[Information provided Boundary: Start]

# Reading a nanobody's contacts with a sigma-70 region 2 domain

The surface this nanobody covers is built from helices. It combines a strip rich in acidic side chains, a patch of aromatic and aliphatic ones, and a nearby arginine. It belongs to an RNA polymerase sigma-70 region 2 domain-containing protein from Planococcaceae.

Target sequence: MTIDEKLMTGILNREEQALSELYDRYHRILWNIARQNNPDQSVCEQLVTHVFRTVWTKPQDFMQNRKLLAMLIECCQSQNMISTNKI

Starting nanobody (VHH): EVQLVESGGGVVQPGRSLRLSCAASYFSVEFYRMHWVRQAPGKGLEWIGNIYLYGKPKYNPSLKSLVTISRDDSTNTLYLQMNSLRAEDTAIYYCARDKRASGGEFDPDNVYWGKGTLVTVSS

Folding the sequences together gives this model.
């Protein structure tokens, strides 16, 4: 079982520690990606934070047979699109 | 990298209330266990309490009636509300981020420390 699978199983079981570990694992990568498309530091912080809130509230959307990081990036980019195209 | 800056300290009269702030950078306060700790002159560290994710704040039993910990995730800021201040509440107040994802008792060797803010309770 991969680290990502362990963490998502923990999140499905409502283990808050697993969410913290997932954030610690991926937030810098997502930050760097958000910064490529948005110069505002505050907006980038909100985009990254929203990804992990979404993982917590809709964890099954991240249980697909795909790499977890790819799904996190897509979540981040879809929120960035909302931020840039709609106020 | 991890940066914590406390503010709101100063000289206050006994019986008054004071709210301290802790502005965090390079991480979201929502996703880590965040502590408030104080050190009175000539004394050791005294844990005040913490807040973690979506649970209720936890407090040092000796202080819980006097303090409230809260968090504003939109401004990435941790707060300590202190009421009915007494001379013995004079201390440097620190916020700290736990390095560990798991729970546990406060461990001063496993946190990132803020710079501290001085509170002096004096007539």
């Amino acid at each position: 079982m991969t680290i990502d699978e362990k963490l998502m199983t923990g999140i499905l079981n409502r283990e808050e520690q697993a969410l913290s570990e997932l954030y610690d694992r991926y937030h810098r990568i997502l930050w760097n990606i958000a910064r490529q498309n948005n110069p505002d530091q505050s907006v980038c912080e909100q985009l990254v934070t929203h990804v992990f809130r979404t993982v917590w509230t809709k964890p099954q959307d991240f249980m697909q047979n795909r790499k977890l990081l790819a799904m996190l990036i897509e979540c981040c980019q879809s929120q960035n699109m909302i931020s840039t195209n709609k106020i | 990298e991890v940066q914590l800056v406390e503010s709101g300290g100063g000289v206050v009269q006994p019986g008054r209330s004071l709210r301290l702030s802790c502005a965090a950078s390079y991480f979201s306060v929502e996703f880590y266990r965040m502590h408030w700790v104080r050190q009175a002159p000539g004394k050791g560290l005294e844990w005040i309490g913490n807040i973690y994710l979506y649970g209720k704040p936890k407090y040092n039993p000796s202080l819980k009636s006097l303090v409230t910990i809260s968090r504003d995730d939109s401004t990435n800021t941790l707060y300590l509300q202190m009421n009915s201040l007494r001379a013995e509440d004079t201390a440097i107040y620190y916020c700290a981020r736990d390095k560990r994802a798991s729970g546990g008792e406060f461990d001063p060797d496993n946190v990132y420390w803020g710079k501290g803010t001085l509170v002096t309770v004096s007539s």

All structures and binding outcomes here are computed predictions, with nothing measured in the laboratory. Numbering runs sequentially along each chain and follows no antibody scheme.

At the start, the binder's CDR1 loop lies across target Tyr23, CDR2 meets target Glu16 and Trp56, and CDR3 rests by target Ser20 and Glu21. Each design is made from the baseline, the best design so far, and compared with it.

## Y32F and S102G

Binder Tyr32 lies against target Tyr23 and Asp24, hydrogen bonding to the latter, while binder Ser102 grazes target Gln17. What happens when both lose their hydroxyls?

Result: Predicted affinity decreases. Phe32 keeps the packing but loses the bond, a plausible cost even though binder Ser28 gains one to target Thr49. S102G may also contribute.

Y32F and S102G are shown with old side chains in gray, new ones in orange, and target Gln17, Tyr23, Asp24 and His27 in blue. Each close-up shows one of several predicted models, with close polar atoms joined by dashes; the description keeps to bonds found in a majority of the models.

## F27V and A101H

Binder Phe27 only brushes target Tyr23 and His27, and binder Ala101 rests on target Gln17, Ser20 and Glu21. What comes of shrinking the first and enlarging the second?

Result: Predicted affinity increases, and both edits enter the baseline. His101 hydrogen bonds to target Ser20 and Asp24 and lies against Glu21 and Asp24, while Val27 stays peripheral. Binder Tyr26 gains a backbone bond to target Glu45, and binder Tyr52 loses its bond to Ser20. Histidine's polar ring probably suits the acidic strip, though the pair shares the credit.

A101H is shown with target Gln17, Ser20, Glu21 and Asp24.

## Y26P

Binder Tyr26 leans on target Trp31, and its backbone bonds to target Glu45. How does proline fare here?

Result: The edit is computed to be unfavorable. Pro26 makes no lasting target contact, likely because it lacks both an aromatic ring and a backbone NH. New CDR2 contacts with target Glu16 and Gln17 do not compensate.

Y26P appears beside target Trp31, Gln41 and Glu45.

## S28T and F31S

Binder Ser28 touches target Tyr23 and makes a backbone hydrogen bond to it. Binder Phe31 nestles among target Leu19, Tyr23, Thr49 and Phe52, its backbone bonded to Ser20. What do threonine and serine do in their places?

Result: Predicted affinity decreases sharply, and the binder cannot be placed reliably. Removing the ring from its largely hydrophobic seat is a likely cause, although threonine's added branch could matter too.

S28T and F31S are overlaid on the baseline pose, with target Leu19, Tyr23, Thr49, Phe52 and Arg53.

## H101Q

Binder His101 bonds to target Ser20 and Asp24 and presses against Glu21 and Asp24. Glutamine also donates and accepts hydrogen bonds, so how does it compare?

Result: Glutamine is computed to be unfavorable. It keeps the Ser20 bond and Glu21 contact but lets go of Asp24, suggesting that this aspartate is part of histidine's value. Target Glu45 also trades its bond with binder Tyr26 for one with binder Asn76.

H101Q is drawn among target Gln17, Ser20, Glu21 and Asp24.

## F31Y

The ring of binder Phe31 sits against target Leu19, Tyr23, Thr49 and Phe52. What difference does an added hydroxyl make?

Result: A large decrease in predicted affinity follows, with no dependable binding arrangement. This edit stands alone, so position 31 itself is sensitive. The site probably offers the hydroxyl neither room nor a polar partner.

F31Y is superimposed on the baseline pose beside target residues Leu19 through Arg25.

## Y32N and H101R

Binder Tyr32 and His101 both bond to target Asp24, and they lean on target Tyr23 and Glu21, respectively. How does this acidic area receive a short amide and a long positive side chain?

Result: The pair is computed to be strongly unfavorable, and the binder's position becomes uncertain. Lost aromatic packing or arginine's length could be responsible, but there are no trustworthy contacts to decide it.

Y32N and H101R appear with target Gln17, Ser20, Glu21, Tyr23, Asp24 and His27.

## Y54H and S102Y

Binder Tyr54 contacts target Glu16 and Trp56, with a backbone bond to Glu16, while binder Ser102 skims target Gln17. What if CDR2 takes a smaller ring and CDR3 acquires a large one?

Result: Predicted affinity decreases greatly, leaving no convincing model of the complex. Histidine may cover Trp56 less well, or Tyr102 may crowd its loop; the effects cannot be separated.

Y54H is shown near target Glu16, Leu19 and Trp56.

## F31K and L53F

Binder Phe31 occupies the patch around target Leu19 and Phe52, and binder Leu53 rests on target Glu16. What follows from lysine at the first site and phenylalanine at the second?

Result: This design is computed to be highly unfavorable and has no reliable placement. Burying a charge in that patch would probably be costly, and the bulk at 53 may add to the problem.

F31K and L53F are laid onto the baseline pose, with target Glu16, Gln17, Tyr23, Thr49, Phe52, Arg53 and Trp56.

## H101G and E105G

[Information provided Boundary: End]

* Required work
Your reply must repeat the entries above exactly and in full.

* Solved problem
# Reading a nanobody's contacts with a sigma-70 region 2 domain

The surface this nanobody covers is built from helices. It combines a strip rich in acidic side chains, a patch of aromatic and aliphatic ones, and a nearby arginine. It belongs to an RNA polymerase sigma-70 region 2 domain-containing protein from Planococcaceae.

Target sequence: MTIDEKLMTGILNREEQALSELYDRYHRILWNIARQNNPDQSVCEQLVTHVFRTVWTKPQDFMQNRKLLAMLIECCQSQNMISTNKI

Starting nanobody (VHH): EVQLVESGGGVVQPGRSLRLSCAASYFSVEFYRMHWVRQAPGKGLEWIGNIYLYGKPKYNPSLKSLVTISRDDSTNTLYLQMNSLRAEDTAIYYCARDKRASGGEFDPDNVYWGKGTLVTVSS

Folding the sequences together gives this model.
């Protein structure tokens, strides 16, 4: 079982520690990606934070047979699109 | 990298209330266990309490009636509300981020420390 699978199983079981570990694992990568498309530091912080809130509230959307990081990036980019195209 | 800056300290009269702030950078306060700790002159560290994710704040039993910990995730800021201040509440107040994802008792060797803010309770 991969680290990502362990963490998502923990999140499905409502283990808050697993969410913290997932954030610690991926937030810098997502930050760097958000910064490529948005110069505002505050907006980038909100985009990254929203990804992990979404993982917590809709964890099954991240249980697909795909790499977890790819799904996190897509979540981040879809929120960035909302931020840039709609106020 | 991890940066914590406390503010709101100063000289206050006994019986008054004071709210301290802790502005965090390079991480979201929502996703880590965040502590408030104080050190009175000539004394050791005294844990005040913490807040973690979506649970209720936890407090040092000796202080819980006097303090409230809260968090504003939109401004990435941790707060300590202190009421009915007494001379013995004079201390440097620190916020700290736990390095560990798991729970546990406060461990001063496993946190990132803020710079501290001085509170002096004096007539």
């Amino acid at each position: 079982m991969t680290i990502d699978e362990k963490l998502m199983t923990g999140i499905l079981n409502r283990e808050e520690q697993a969410l913290s570990e997932l954030y610690d694992r991926y937030h810098r990568i997502l930050w760097n990606i958000a910064r490529q498309n948005n110069p505002d530091q505050s907006v980038c912080e909100q985009l990254v934070t929203h990804v992990f809130r979404t993982v917590w509230t809709k964890p099954q959307d991240f249980m697909q047979n795909r790499k977890l990081l790819a799904m996190l990036i897509e979540c981040c980019q879809s929120q960035n699109m909302i931020s840039t195209n709609k106020i | 990298e991890v940066q914590l800056v406390e503010s709101g300290g100063g000289v206050v009269q006994p019986g008054r209330s004071l709210r301290l702030s802790c502005a965090a950078s390079y991480f979201s306060v929502e996703f880590y266990r965040m502590h408030w700790v104080r050190q009175a002159p000539g004394k050791g560290l005294e844990w005040i309490g913490n807040i973690y994710l979506y649970g209720k704040p936890k407090y040092n039993p000796s202080l819980k009636s006097l303090v409230t910990i809260s968090r504003d995730d939109s401004t990435n800021t941790l707060y300590l509300q202190m009421n009915s201040l007494r001379a013995e509440d004079t201390a440097i107040y620190y916020c700290a981020r736990d390095k560990r994802a798991s729970g546990g008792e406060f461990d001063p060797d496993n946190v990132y420390w803020g710079k501290g803010t001085l509170v002096t309770v004096s007539s």

All structures and binding outcomes here are computed predictions, with nothing measured in the laboratory. Numbering runs sequentially along each chain and follows no antibody scheme.

At the start, the binder's CDR1 loop lies across target Tyr23, CDR2 meets target Glu16 and Trp56, and CDR3 rests by target Ser20 and Glu21. Each design is made from the baseline, the best design so far, and compared with it.

## Y32F and S102G

Binder Tyr32 lies against target Tyr23 and Asp24, hydrogen bonding to the latter, while binder Ser102 grazes target Gln17. What happens when both lose their hydroxyls?

Result: Predicted affinity decreases. Phe32 keeps the packing but loses the bond, a plausible cost even though binder Ser28 gains one to target Thr49. S102G may also contribute.

Y32F and S102G are shown with old side chains in gray, new ones in orange, and target Gln17, Tyr23, Asp24 and His27 in blue. Each close-up shows one of several predicted models, with close polar atoms joined by dashes; the description keeps to bonds found in a majority of the models.

## F27V and A101H

Binder Phe27 only brushes target Tyr23 and His27, and binder Ala101 rests on target Gln17, Ser20 and Glu21. What comes of shrinking the first and enlarging the second?

Result: Predicted affinity increases, and both edits enter the baseline. His101 hydrogen bonds to target Ser20 and Asp24 and lies against Glu21 and Asp24, while Val27 stays peripheral. Binder Tyr26 gains a backbone bond to target Glu45, and binder Tyr52 loses its bond to Ser20. Histidine's polar ring probably suits the acidic strip, though the pair shares the credit.

A101H is shown with target Gln17, Ser20, Glu21 and Asp24.

## Y26P

Binder Tyr26 leans on target Trp31, and its backbone bonds to target Glu45. How does proline fare here?

Result: The edit is computed to be unfavorable. Pro26 makes no lasting target contact, likely because it lacks both an aromatic ring and a backbone NH. New CDR2 contacts with target Glu16 and Gln17 do not compensate.

Y26P appears beside target Trp31, Gln41 and Glu45.

## S28T and F31S

Binder Ser28 touches target Tyr23 and makes a backbone hydrogen bond to it. Binder Phe31 nestles among target Leu19, Tyr23, Thr49 and Phe52, its backbone bonded to Ser20. What do threonine and serine do in their places?

Result: Predicted affinity decreases sharply, and the binder cannot be placed reliably. Removing the ring from its largely hydrophobic seat is a likely cause, although threonine's added branch could matter too.

S28T and F31S are overlaid on the baseline pose, with target Leu19, Tyr23, Thr49, Phe52 and Arg53.

## H101Q

Binder His101 bonds to target Ser20 and Asp24 and presses against Glu21 and Asp24. Glutamine also donates and accepts hydrogen bonds, so how does it compare?

Result: Glutamine is computed to be unfavorable. It keeps the Ser20 bond and Glu21 contact but lets go of Asp24, suggesting that this aspartate is part of histidine's value. Target Glu45 also trades its bond with binder Tyr26 for one with binder Asn76.

H101Q is drawn among target Gln17, Ser20, Glu21 and Asp24.

## F31Y

The ring of binder Phe31 sits against target Leu19, Tyr23, Thr49 and Phe52. What difference does an added hydroxyl make?

Result: A large decrease in predicted affinity follows, with no dependable binding arrangement. This edit stands alone, so position 31 itself is sensitive. The site probably offers the hydroxyl neither room nor a polar partner.

F31Y is superimposed on the baseline pose beside target residues Leu19 through Arg25.

## Y32N and H101R

Binder Tyr32 and His101 both bond to target Asp24, and they lean on target Tyr23 and Glu21, respectively. How does this acidic area receive a short amide and a long positive side chain?

Result: The pair is computed to be strongly unfavorable, and the binder's position becomes uncertain. Lost aromatic packing or arginine's length could be responsible, but there are no trustworthy contacts to decide it.

Y32N and H101R appear with target Gln17, Ser20, Glu21, Tyr23, Asp24 and His27.

## Y54H and S102Y

Binder Tyr54 contacts target Glu16 and Trp56, with a backbone bond to Glu16, while binder Ser102 skims target Gln17. What if CDR2 takes a smaller ring and CDR3 acquires a large one?

Result: Predicted affinity decreases greatly, leaving no convincing model of the complex. Histidine may cover Trp56 less well, or Tyr102 may crowd its loop; the effects cannot be separated.

Y54H is shown near target Glu16, Leu19 and Trp56.

## F31K and L53F

Binder Phe31 occupies the patch around target Leu19 and Phe52, and binder Leu53 rests on target Glu16. What follows from lysine at the first site and phenylalanine at the second?

Result: This design is computed to be highly unfavorable and has no reliable placement. Burying a charge in that patch would probably be costly, and the bulk at 53 may add to the problem.

F31K and L53F are laid onto the baseline pose, with target Glu16, Gln17, Tyr23, Thr49, Phe52, Arg53 and Trp56.

## H101G and E105G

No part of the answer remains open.